Sudan has been embroiled in conflict since April 2023, when fighting broke out between former allies the Sudanese Armed Forces (SAF) and the Rapid Support Forces (RSF) militia.
What began as a power struggle gave rise to conflicts across the country, most devastating in the Darfur region, where long-standing ethnic tensions were also reignited, leading to accusations of genocide in the early 2000s.
He said the fall of El Fasher, the regional capital of North Darfur, to the RSF had been followed by a “calculated campaign of deepest suffering”, particularly targeting non-Arab communities.
The crimes, he said, include rape, arbitrary detentions, executions and the creation of mass graves, often filmed and celebrated by the perpetrators.
Nazhat Shameem Khan (on screen), Deputy Prosecutor of the International Criminal Court (ICC), briefs the Security Council.
Fighters ‘celebrating executions’
Based on video, audio and satellite evidence collected, The ICC Prosecutor concluded that war crimes and crimes against humanity were committed in El Fasher.especially at the end of October, after a prolonged siege of the city by the RSF.
Ms Khan said the video footage showed patterns similar to those documented in previous atrocities in Darfur, including the detention, mistreatment and killing of civilians from non-Arab tribes.
“RSF members are seen carrying out direct executions and later desecrating corpses.” she said.
El Geneina investigations
The Prosecutor’s Office is also advancing in the investigations into the crimes committed in El Geneina, where witnesses have provided accounts of attacks on displaced persons camps, looting, gender violence and crimes against children.
In 2023, El Geneina witnessed some of the worst violence of the war when RSF fighters and allied militias carried out massacres against the Massalit community, forcing hundreds of thousands of people to flee to neighboring Chad.
U.N. officials and human rights investigators described the violence as ethnically motivated and warned of possible crimes against humanity.
Evidence now indicates that the patterns of atrocities seen in El Geneina have since been replicated in El Fasher, Ms Khan said.
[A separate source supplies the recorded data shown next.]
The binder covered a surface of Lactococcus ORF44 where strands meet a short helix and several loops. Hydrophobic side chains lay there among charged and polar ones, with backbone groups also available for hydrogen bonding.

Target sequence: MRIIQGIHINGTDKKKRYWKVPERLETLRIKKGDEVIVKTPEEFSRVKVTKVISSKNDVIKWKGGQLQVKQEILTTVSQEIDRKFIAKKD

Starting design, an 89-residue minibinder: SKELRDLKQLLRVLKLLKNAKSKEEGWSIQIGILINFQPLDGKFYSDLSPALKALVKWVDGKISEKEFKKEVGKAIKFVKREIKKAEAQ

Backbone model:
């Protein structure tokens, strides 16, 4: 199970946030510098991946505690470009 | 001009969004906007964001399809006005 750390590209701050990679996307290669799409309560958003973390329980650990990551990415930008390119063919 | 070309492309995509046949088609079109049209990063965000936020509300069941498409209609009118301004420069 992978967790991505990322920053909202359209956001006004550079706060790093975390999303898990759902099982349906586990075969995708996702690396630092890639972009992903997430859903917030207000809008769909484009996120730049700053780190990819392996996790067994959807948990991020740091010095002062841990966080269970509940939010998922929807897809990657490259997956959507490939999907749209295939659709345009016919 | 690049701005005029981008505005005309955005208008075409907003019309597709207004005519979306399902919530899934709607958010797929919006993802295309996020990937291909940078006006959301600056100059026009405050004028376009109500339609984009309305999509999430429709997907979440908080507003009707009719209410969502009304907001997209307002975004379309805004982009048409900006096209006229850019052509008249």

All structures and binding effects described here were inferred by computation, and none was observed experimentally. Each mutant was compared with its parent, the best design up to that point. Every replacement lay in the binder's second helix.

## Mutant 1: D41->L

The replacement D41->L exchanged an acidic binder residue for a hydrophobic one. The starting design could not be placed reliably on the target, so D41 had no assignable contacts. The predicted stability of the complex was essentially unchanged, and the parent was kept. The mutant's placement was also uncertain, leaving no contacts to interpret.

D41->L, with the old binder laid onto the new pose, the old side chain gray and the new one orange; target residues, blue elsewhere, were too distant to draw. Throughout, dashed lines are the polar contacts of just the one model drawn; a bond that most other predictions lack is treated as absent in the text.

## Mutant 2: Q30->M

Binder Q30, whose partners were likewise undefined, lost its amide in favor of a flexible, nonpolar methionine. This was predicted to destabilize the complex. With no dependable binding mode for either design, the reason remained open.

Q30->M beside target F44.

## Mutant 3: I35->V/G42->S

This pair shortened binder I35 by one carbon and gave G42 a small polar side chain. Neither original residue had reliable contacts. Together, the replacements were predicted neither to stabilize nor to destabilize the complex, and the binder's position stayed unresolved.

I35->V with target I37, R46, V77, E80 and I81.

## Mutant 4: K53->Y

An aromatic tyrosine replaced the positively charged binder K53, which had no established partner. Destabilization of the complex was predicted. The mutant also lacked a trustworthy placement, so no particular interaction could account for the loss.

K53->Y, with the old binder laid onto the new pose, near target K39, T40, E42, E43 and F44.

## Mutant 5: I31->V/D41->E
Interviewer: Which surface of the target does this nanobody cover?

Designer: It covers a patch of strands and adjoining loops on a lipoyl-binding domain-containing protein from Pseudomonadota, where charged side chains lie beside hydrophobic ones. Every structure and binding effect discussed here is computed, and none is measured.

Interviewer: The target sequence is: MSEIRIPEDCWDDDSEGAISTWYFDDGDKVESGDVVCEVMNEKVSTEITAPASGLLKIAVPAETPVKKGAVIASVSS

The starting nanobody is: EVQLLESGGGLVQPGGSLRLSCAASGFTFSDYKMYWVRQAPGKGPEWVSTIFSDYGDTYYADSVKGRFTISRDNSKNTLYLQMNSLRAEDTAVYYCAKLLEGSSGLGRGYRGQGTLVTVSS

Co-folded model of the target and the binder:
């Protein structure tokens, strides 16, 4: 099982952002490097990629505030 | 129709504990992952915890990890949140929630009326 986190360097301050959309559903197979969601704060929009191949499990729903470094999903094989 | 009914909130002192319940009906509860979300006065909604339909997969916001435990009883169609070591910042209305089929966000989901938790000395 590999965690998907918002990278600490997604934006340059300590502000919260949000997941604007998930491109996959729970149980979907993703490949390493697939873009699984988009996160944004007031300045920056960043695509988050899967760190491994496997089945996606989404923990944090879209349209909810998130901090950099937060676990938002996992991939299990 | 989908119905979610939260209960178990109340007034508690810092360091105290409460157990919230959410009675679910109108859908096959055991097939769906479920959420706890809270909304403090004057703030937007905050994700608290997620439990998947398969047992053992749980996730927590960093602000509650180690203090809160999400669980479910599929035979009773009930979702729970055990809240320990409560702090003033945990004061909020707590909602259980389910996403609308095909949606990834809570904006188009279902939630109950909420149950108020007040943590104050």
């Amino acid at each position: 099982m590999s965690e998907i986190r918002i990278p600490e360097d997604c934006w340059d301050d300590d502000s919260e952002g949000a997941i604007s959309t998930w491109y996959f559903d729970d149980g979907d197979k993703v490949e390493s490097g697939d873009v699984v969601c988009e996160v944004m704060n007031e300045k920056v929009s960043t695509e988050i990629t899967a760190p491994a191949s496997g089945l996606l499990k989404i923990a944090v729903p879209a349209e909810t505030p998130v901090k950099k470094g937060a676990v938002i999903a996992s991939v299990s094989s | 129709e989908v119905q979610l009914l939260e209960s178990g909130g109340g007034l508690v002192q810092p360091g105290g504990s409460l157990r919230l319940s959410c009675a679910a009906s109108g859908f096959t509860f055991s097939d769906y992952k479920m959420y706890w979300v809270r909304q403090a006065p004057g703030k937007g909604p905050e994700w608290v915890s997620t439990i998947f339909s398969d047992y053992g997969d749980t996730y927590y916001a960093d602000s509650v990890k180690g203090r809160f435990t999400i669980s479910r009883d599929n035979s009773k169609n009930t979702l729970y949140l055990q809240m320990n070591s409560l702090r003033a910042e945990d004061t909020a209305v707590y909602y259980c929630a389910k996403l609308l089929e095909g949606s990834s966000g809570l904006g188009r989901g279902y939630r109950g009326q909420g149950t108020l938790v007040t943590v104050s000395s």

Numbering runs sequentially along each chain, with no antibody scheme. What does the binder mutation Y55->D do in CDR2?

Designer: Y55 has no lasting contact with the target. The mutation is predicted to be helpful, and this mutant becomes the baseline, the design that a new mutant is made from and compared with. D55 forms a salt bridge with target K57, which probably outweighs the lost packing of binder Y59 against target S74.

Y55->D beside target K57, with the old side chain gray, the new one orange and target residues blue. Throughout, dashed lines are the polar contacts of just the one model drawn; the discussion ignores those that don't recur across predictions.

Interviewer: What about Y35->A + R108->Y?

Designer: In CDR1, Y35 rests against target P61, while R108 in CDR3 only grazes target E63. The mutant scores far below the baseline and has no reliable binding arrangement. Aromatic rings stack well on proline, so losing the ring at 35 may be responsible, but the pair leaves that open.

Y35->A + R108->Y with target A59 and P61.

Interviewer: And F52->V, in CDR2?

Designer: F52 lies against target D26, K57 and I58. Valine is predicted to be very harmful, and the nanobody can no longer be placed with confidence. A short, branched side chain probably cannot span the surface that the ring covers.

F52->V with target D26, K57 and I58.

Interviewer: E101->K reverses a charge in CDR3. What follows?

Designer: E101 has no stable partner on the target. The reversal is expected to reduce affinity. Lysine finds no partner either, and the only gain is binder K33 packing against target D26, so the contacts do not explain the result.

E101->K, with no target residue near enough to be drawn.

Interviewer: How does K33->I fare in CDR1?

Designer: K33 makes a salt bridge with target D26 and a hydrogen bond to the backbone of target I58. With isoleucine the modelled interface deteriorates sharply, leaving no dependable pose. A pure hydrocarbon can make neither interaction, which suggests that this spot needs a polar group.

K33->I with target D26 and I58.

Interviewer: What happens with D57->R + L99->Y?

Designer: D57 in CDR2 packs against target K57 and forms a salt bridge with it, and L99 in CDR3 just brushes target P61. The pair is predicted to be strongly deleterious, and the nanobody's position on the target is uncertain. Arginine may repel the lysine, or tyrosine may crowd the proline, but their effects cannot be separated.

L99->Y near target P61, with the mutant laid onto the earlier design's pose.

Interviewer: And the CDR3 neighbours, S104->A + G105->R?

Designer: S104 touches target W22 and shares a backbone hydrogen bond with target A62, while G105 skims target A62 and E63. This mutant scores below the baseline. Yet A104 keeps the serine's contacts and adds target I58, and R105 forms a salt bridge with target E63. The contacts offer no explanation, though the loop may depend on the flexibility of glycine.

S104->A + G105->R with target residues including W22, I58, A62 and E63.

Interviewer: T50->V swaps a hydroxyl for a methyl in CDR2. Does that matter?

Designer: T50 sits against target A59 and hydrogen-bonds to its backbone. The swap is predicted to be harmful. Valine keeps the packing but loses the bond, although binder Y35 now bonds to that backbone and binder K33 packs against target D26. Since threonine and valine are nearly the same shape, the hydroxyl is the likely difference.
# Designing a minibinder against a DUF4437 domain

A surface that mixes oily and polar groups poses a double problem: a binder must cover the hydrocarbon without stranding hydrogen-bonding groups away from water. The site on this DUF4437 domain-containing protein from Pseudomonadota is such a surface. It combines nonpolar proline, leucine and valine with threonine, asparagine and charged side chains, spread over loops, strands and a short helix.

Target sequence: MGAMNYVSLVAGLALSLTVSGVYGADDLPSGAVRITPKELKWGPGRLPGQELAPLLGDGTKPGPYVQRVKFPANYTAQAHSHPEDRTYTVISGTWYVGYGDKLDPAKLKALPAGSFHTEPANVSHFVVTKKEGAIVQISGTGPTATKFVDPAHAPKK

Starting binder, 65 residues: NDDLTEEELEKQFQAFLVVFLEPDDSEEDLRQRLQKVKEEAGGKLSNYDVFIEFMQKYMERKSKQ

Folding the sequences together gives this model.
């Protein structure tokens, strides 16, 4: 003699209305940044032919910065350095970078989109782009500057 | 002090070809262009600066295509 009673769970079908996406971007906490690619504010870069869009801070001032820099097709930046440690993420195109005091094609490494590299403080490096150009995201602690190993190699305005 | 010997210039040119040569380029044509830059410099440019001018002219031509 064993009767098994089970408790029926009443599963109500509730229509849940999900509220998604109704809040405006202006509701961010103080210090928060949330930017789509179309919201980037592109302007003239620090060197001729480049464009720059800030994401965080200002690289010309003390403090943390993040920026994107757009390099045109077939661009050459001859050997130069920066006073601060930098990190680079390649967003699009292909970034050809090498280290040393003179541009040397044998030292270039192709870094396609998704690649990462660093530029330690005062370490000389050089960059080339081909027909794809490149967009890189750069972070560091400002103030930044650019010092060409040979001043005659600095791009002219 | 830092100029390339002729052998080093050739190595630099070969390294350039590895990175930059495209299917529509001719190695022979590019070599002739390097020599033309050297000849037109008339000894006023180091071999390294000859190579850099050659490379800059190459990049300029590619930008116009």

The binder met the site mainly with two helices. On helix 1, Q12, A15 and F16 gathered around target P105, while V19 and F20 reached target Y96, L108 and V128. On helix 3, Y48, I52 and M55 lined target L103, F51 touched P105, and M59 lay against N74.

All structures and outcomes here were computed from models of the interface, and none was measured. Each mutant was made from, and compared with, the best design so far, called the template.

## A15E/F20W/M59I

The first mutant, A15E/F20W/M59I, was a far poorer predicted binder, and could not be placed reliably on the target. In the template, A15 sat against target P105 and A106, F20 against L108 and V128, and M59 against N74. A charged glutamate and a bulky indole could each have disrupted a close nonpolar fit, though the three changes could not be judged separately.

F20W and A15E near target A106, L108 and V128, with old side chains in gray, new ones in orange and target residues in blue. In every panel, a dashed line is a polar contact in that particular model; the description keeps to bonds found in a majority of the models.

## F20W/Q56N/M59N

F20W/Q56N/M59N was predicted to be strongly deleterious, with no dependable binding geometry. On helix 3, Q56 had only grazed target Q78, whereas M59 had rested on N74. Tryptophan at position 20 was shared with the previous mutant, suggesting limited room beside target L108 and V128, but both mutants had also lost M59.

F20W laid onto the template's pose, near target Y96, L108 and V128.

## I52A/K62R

“This crime is repeated in city after city in Darfur,“she warned.”It will continue until this conflict and the sense of impunity that fuels it are put to an end.“
A school in El Geneina, West Darfur state, which served as a shelter for displaced people, is burned to the ground. (archive)
Rape as a weapon of war
Sexual violence, including rape, is being used as a weapon of war, Khan said, adding that gender-based crimes remain a priority for ICC investigations. It acknowledged the cultural and safety barriers that prevent survivors from reporting abuse, and emphasized the need for survivor-centered and gender-sensitive research.
While much of the briefing focused on RSF abuses, the deputy prosecutor said the ICC was also documenting allegations of crimes committed by the Sudanese Armed Forces (SAF), underlining that all parties to the conflict are obliged under international law to protect civilians.
Impunity overshadows progress
Ms Khan cited the conviction last October of Ali Muhammad Ali Abd-Al-Rahman, known as Ali Kushayb – a former leader of the Janjaweed militia – as a historic step towards accountability, but warned that the scale of ongoing atrocities far outweighed any sense of progress.
It ended with a direct call to the Sudanese authorities to act against the main suspects long wanted by the Court, including former president Omar al-Bashirformer Interior Minister Ahmad Harun and former Defense Minister Abdel Raheem Muhammad Hussein.
“Action must be taken now,” he said, warning that justice for Darfur victims would remain hollow without arrests at the highest level.